Хотя ждал я от Эда Большого другой награды. У него есть внебрачная дочь Лампагия — удивительно красивая девушка тринадцати лет. Иногда природа решает не мудрствовать лукаво и создает абсолют. Мало того, что внешность была прекрасна, так у девушки еще было то, что французы будут называть шармом, англичане — сексапильностью, а русские — липкостью. Увидев ее впервые, я «прилип», что случалось со мной за все мои жизни всего несколько раз, на пальцах пересчитаешь. Случилась наша первая встреча перед самым походом к Авиньону. До половозрелости девушку растили вдали от двора, потому что Вальтруда, законная супруга правителя Аквитании, пожилая женщина, видеть ее не желала. Теперь Лампагии надо было потереться в местном «высшем свете», набраться правильных манер, после чего будет выдана замуж за нужного человека или, если отец позволит, за того, в кого влюбится. Еще не пришло время киноактеров, поэтов и футболистов. Сейчас идеальный муж — это в первую, и во вторую, и даже в третью очередь воин, который защитит и материально обеспечит. Если он еще богат и знаменит, то становится принцем на белом коне, независимо от титула и масти обоих. Видимо, байки обо мне впечатлили девушку, и она решила, что я именно тот, кому суждена, откликнулась на мои знаки внимания, утонченные по нынешним временам. Ее отец заметил, точнее, ему, скорее всего, подсказала жена, что мы с Лампагией не прочь стать супругами, и не стал мешать, что было как бы неофициальным разрешением на брак. Все подумали, что он ждет от меня следующий подвиг, чтобы в награду всучить дочь, породниться, привязать к себе покрепче, поэтому никто не мешал нам с девушкой проводить много времени вместе. Не скажу, что за нами совсем не присматривали, особенно во дворце, где было много кроватей, но в беседке, которая находилась в небольшом саду во дворе, никто не следил зорко. Может быть, надеялись на мою рассудительность (ха-ха!) или целомудрие Лампагии (ха-ха-ха!).
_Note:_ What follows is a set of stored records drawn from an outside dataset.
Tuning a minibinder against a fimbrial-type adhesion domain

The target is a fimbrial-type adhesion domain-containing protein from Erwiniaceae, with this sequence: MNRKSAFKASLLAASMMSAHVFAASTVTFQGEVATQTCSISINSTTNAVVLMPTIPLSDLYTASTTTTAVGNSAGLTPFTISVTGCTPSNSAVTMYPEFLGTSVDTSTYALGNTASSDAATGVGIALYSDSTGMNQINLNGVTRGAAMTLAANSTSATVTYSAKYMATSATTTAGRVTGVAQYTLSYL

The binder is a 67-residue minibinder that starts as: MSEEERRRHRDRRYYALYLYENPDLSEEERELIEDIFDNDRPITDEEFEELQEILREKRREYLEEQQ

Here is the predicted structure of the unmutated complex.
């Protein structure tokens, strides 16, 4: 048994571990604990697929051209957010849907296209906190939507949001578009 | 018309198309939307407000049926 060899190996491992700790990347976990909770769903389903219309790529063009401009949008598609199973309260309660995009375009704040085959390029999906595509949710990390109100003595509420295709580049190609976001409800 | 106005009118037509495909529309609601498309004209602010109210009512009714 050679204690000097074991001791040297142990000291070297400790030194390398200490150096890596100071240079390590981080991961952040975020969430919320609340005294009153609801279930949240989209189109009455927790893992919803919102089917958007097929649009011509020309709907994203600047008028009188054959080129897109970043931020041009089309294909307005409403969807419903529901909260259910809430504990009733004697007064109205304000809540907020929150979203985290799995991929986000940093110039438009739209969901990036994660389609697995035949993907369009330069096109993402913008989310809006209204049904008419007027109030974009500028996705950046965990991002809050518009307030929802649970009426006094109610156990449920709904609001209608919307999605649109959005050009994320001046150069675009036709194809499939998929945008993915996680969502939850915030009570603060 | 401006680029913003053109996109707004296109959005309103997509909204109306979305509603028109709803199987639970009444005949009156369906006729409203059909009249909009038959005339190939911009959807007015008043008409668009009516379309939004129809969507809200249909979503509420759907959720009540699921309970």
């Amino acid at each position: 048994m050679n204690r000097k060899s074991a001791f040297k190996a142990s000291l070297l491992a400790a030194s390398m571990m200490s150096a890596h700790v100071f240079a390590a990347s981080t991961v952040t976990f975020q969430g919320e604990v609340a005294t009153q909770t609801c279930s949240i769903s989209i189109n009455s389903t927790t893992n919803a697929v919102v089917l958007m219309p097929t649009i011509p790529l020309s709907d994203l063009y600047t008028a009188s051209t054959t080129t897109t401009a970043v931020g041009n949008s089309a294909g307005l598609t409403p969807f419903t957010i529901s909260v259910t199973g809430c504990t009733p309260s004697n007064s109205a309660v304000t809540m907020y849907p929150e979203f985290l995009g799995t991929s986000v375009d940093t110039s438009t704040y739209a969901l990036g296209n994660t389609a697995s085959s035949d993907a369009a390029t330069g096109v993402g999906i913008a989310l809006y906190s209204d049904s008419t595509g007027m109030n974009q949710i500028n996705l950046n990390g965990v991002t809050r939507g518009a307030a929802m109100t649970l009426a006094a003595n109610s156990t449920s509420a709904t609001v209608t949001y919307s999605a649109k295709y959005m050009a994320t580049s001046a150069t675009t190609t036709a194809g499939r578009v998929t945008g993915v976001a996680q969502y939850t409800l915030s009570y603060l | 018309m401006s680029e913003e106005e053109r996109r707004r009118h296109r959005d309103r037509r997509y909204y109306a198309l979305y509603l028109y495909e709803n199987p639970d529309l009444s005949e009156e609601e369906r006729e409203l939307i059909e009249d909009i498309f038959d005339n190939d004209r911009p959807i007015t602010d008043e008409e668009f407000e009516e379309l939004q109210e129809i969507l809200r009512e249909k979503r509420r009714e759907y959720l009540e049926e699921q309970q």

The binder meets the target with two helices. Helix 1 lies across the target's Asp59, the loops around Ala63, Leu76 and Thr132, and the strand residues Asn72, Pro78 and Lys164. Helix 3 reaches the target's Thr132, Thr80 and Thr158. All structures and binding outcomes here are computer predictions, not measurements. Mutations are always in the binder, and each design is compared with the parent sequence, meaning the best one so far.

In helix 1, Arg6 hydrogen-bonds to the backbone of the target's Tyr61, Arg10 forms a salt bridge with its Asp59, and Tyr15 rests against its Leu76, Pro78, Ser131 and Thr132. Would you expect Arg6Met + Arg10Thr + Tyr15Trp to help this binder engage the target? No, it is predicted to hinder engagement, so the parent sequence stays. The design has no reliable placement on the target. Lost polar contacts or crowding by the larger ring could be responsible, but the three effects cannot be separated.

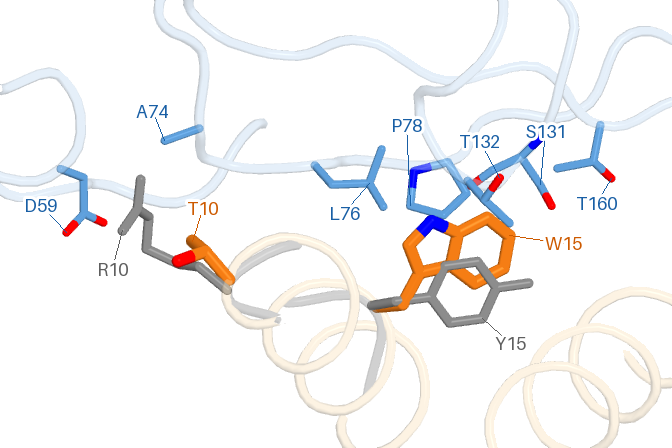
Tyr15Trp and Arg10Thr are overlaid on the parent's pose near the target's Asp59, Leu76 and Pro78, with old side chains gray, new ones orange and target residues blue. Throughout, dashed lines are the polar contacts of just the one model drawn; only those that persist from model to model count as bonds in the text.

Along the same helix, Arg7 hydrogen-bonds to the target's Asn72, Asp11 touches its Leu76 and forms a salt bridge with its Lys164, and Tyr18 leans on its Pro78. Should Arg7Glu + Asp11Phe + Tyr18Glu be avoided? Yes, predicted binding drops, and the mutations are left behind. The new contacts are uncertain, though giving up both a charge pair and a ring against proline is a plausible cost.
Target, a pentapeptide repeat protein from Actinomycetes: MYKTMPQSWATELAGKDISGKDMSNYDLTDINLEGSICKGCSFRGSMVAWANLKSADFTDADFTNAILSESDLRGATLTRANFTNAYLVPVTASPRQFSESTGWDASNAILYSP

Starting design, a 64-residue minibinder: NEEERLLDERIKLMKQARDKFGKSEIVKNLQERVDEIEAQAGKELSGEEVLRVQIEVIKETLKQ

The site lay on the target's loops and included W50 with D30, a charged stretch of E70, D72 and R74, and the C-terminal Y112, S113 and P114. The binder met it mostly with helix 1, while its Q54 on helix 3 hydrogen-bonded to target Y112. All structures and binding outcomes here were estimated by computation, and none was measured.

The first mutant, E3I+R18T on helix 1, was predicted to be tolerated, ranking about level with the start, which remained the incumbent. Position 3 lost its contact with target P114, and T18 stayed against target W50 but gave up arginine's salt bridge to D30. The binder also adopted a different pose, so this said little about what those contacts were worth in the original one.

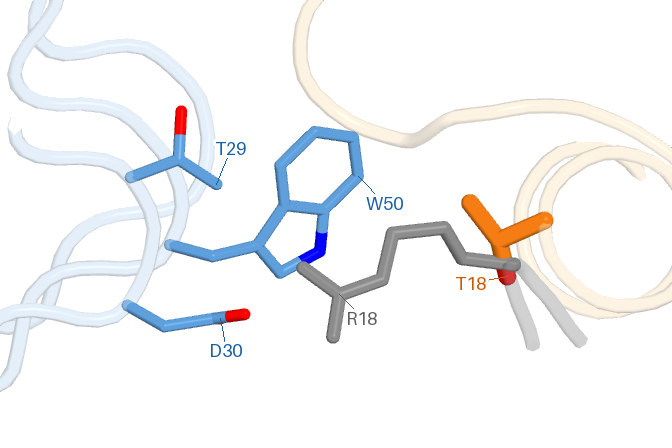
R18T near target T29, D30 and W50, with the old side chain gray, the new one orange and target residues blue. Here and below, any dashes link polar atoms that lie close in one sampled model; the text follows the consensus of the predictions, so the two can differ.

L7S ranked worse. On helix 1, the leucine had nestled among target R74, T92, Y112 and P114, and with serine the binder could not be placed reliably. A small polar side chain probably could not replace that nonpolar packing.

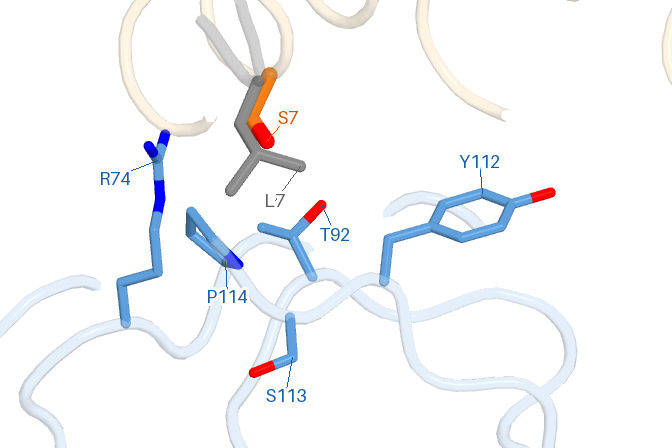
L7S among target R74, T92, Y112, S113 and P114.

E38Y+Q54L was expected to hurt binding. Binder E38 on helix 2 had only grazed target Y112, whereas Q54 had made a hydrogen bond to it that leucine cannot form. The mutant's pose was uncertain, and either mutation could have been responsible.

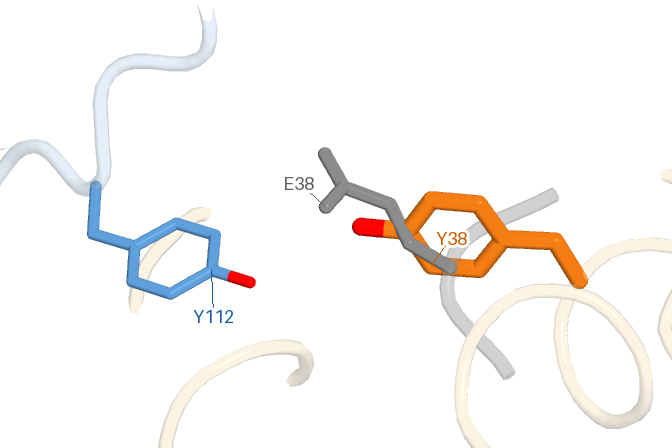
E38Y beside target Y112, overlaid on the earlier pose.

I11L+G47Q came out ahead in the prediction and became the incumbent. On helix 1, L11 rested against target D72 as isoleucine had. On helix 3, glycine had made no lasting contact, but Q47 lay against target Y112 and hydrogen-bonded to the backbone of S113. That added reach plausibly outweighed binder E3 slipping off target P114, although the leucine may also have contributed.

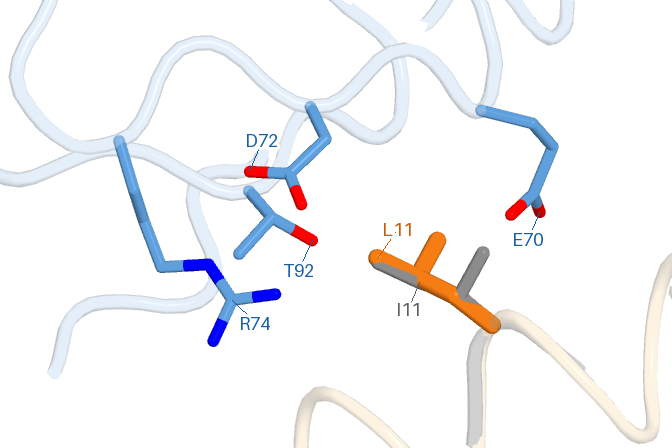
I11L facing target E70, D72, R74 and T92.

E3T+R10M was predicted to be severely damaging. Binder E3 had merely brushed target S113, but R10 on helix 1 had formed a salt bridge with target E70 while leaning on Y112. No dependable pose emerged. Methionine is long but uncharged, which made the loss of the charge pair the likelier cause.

Сиеста — это не время суток и даже не процесс. Это ритуал. Не соблюдать его могут только больные и чужие. Как мне рассказывали во время службы в армии Петра Первого, именно из-за несоблюдения сиесты и грохнули Лжедмитрия Первого, потому что знатному русскому человеку, наученному греческими монахами, положено было спать после обеда. Само собой, в Тулузе этот ритуал соблюдали строго. Во дворце правителя Аквитании после обеда дрыхли даже рабы. Не спалось только двоим — мне и Лампагии. У нас был свой ритуал, более приятный.